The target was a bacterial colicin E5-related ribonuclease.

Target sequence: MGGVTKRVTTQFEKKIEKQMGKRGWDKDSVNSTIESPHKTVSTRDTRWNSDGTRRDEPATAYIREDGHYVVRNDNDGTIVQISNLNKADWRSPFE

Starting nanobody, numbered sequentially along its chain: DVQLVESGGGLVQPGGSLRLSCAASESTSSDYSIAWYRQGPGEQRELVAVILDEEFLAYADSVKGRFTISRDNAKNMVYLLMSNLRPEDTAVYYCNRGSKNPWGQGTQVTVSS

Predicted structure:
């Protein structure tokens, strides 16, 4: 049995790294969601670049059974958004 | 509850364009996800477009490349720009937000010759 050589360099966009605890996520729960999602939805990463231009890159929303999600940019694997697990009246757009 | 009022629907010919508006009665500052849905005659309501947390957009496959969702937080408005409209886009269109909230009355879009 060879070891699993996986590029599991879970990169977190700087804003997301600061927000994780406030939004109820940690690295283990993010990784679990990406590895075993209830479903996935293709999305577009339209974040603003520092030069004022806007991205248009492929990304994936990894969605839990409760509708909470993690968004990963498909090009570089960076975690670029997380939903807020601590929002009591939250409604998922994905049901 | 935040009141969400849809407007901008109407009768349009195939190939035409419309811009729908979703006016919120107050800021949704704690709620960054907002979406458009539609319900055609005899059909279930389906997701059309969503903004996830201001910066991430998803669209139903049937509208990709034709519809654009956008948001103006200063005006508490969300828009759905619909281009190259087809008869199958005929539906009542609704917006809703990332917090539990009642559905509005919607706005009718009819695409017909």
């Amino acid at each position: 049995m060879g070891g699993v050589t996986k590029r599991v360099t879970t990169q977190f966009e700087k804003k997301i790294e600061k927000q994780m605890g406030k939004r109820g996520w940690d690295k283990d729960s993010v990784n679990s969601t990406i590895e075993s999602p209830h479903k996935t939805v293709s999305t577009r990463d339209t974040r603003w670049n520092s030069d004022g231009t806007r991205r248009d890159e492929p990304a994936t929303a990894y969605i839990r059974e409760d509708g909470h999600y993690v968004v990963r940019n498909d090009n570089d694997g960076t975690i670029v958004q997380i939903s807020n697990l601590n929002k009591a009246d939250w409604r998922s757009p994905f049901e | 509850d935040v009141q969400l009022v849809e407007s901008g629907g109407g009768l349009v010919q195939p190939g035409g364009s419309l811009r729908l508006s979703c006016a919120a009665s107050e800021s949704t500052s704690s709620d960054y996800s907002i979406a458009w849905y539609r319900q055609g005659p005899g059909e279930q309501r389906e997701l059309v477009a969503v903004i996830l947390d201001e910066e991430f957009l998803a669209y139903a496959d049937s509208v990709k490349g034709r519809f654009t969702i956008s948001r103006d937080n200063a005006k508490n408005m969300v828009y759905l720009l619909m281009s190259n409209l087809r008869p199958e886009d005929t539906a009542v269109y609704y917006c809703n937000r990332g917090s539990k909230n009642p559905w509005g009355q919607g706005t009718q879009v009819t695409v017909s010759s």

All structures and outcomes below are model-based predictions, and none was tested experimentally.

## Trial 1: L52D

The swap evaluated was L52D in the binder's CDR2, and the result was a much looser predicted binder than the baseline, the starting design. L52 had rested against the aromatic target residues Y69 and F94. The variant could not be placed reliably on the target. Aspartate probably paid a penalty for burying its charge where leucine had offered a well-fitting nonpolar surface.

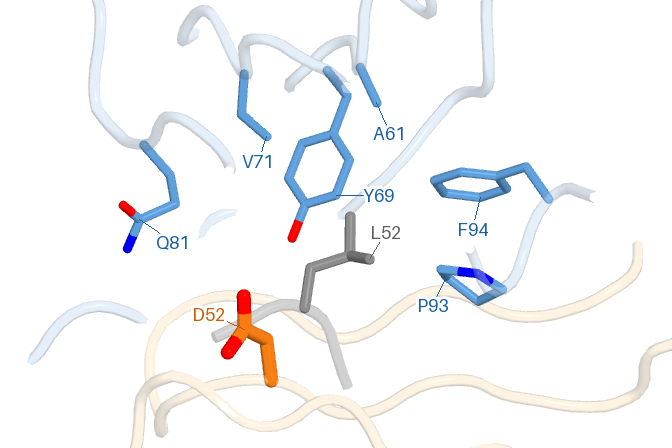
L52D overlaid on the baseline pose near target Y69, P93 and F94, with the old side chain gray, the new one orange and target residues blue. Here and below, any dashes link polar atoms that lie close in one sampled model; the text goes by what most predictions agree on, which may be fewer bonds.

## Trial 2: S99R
*****
→ Aim of the exercise: The number alone is wanted: how many lines of the records above include the string "below".

→ Task output: 2